> _YOUR INSTRUCTIONS_
Which lines below contain the word "sequence"? Copy each of them.

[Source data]
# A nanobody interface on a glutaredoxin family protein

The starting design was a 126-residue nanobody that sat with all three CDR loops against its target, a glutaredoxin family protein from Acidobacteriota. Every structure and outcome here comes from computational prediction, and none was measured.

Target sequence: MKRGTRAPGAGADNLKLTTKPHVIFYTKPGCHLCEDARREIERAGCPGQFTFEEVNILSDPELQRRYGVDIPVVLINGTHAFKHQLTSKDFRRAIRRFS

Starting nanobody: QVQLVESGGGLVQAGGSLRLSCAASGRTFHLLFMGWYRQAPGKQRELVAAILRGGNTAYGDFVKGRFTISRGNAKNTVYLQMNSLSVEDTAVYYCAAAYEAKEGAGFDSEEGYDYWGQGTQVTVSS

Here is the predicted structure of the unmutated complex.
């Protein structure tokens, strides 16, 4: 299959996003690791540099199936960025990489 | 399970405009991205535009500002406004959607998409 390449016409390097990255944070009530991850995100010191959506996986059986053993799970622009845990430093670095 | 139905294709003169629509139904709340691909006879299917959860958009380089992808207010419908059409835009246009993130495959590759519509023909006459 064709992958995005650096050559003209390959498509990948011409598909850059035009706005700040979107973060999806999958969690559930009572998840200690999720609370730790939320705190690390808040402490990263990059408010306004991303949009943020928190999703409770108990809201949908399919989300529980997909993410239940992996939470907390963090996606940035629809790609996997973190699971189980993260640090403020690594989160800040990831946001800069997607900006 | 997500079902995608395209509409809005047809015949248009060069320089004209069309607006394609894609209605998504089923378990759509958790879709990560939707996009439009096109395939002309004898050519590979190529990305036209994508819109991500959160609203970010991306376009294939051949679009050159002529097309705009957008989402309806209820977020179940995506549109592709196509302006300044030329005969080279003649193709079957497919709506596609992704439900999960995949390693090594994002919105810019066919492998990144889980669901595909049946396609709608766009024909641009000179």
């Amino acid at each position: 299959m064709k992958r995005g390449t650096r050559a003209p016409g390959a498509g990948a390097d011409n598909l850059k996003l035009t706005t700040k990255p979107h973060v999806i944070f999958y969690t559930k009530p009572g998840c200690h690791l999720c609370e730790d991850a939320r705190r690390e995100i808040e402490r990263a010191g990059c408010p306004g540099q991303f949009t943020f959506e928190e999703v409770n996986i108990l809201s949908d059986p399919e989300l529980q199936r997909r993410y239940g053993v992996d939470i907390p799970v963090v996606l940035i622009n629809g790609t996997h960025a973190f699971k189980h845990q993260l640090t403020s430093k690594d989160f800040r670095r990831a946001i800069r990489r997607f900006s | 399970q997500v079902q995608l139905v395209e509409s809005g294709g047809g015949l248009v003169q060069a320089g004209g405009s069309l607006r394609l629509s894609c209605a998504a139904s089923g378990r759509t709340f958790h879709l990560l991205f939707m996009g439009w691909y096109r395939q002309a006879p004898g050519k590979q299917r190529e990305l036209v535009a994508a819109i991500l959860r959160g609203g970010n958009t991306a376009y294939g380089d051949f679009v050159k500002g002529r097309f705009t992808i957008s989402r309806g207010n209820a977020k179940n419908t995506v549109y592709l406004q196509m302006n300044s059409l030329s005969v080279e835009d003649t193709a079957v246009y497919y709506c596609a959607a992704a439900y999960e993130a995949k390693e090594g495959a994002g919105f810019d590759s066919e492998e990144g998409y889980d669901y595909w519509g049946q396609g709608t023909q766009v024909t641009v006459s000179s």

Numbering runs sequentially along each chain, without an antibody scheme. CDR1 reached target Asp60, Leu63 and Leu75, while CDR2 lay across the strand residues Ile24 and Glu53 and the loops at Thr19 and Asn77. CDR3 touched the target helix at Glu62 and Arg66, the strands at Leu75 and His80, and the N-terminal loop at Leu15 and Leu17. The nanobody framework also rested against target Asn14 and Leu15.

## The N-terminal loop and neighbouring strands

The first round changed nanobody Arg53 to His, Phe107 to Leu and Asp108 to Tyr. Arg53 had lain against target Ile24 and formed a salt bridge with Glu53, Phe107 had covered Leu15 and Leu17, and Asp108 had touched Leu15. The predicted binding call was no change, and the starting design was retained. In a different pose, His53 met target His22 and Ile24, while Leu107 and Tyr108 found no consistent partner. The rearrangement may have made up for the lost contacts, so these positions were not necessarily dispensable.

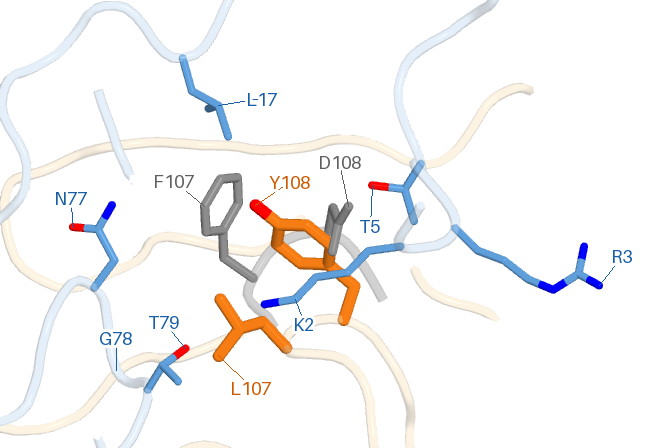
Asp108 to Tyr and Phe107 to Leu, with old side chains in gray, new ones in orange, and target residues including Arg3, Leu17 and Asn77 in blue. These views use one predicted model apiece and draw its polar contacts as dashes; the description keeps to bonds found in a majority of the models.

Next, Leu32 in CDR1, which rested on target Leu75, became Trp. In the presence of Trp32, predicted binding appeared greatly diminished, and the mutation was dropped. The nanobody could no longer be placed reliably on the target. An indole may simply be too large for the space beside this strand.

---

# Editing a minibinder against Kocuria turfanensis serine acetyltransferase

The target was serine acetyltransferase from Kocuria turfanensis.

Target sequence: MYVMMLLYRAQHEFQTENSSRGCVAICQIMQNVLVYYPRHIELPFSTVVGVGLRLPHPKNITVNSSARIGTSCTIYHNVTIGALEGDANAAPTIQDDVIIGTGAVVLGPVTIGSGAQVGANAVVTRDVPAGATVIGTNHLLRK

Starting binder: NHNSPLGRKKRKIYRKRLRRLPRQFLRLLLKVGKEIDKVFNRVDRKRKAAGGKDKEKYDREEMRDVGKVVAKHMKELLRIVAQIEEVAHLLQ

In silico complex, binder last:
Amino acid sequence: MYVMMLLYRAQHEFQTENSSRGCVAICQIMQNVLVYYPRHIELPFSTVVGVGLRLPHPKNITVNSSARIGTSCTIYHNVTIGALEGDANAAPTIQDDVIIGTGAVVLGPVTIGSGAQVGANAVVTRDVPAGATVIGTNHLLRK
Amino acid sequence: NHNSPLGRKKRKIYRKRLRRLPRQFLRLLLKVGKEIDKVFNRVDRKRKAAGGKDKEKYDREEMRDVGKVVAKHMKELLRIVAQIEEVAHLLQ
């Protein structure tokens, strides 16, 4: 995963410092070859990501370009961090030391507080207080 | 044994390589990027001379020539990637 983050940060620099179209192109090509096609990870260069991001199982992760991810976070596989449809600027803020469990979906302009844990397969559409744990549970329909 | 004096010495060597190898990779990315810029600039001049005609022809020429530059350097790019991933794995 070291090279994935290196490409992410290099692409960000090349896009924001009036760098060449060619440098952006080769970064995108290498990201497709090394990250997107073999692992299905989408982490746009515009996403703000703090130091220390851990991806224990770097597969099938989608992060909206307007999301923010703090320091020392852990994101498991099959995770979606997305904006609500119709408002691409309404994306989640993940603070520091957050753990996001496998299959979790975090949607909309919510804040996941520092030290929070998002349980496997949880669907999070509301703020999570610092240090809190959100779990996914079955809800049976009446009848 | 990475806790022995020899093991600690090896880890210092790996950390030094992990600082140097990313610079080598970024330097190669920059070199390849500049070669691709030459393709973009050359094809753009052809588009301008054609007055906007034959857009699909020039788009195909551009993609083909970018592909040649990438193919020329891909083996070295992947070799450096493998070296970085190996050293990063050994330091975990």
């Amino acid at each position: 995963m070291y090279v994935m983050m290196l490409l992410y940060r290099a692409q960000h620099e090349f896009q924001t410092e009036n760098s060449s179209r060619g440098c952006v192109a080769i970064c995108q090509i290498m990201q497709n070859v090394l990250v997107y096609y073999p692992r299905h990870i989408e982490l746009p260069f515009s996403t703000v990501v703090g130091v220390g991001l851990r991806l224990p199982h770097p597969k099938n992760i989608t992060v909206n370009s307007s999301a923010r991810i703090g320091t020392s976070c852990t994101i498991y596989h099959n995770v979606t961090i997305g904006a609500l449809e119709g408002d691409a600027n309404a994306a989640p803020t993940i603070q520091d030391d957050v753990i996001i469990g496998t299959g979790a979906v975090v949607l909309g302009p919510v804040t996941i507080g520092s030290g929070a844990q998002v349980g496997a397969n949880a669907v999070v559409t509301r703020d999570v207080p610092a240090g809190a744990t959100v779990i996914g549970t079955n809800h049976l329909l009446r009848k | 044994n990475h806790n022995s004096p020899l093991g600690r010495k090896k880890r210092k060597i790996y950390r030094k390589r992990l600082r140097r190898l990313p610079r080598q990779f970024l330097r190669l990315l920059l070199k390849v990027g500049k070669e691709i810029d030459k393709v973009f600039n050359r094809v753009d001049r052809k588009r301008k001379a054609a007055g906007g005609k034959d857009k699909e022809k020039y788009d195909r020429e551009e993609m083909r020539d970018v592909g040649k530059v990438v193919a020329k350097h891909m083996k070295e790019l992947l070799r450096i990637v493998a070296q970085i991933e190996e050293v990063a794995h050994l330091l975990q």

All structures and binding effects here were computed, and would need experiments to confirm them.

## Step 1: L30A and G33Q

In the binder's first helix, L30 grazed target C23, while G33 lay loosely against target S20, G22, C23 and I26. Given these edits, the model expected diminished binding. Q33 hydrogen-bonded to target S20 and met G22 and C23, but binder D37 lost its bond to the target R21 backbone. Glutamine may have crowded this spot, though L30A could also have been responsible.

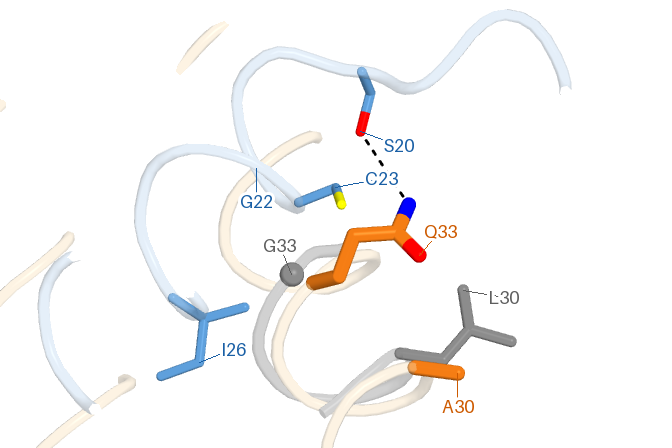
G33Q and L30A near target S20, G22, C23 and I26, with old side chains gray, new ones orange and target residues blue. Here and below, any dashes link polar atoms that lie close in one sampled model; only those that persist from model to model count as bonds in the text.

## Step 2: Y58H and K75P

---

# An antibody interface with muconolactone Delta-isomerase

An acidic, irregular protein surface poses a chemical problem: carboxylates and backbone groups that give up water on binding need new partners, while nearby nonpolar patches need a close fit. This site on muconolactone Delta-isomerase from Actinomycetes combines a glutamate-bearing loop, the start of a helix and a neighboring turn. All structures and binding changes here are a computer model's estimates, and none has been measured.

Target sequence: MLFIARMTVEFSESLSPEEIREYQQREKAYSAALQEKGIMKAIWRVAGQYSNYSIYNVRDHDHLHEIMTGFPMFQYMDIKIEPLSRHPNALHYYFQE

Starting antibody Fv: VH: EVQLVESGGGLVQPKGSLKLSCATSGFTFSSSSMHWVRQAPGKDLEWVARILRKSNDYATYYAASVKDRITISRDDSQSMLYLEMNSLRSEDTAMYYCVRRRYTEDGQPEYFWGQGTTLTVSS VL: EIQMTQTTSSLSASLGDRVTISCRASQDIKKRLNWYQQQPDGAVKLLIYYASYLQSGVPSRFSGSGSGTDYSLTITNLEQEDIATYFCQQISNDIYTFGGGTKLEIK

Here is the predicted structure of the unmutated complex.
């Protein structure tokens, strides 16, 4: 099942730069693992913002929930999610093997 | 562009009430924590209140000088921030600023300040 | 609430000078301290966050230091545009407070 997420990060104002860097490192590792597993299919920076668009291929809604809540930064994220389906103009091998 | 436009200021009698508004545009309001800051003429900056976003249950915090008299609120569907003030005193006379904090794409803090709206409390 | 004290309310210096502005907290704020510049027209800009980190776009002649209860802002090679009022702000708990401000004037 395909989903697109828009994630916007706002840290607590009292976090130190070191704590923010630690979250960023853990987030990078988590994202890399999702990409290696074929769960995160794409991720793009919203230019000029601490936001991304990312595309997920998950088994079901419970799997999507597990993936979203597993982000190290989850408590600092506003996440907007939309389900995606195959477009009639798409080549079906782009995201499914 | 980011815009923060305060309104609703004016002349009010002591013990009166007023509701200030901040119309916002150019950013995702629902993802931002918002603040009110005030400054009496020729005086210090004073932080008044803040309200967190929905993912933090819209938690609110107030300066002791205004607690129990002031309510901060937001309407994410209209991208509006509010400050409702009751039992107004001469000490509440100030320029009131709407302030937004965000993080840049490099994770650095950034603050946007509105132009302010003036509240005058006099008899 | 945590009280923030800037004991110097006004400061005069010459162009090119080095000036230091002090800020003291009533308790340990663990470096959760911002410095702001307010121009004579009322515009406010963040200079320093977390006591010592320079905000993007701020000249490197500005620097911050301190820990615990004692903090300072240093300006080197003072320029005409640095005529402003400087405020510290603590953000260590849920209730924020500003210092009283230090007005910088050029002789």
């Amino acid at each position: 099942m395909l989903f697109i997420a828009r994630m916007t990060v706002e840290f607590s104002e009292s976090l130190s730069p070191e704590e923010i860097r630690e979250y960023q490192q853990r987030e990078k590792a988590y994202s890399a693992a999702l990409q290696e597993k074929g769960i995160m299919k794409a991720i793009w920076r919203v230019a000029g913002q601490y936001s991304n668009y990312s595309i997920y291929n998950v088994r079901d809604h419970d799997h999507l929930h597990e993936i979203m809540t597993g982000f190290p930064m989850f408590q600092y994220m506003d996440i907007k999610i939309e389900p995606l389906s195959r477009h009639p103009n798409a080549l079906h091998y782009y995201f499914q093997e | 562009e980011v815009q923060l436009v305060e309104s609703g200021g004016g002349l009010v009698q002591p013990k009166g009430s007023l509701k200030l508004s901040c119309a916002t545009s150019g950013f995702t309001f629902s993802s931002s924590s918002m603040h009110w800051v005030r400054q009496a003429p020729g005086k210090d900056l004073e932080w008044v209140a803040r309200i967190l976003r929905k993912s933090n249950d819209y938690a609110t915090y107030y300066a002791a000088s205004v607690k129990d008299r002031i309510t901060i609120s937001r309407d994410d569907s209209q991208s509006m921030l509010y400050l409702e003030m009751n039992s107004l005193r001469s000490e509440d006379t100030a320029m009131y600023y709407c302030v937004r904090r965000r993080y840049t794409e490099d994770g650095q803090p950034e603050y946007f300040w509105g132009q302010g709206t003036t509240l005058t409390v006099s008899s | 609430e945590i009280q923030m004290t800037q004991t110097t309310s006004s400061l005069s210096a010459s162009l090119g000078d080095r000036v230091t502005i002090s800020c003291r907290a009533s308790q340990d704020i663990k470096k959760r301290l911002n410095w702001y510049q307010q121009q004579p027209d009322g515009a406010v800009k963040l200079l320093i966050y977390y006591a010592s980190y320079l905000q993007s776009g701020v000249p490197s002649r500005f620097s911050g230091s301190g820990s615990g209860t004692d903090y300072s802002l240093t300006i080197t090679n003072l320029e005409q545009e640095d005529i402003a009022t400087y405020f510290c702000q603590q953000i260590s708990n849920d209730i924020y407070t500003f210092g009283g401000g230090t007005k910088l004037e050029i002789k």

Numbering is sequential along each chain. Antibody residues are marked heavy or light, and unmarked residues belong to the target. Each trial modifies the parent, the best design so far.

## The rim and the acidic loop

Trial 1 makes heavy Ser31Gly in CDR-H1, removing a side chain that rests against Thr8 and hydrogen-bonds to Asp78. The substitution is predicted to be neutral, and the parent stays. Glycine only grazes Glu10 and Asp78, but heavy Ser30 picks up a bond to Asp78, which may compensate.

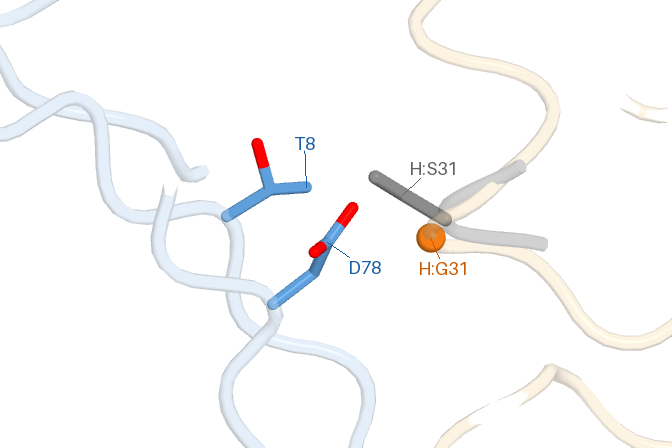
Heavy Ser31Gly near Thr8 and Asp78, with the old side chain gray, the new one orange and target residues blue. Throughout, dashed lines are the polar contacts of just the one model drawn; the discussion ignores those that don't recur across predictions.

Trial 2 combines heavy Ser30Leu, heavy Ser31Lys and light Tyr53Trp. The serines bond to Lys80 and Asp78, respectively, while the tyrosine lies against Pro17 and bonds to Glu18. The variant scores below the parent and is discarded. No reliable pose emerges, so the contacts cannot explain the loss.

> _THE COMPLETED TASK_
Target sequence: MKRGTRAPGAGADNLKLTTKPHVIFYTKPGCHLCEDARREIERAGCPGQFTFEEVNILSDPELQRRYGVDIPVVLINGTHAFKHQLTSKDFRRAIRRFS
Target sequence: MYVMMLLYRAQHEFQTENSSRGCVAICQIMQNVLVYYPRHIELPFSTVVGVGLRLPHPKNITVNSSARIGTSCTIYHNVTIGALEGDANAAPTIQDDVIIGTGAVVLGPVTIGSGAQVGANAVVTRDVPAGATVIGTNHLLRK
Amino acid sequence: MYVMMLLYRAQHEFQTENSSRGCVAICQIMQNVLVYYPRHIELPFSTVVGVGLRLPHPKNITVNSSARIGTSCTIYHNVTIGALEGDANAAPTIQDDVIIGTGAVVLGPVTIGSGAQVGANAVVTRDVPAGATVIGTNHLLRK
Amino acid sequence: NHNSPLGRKKRKIYRKRLRRLPRQFLRLLLKVGKEIDKVFNRVDRKRKAAGGKDKEKYDREEMRDVGKVVAKHMKELLRIVAQIEEVAHLLQ
Target sequence: MLFIARMTVEFSESLSPEEIREYQQREKAYSAALQEKGIMKAIWRVAGQYSNYSIYNVRDHDHLHEIMTGFPMFQYMDIKIEPLSRHPNALHYYFQE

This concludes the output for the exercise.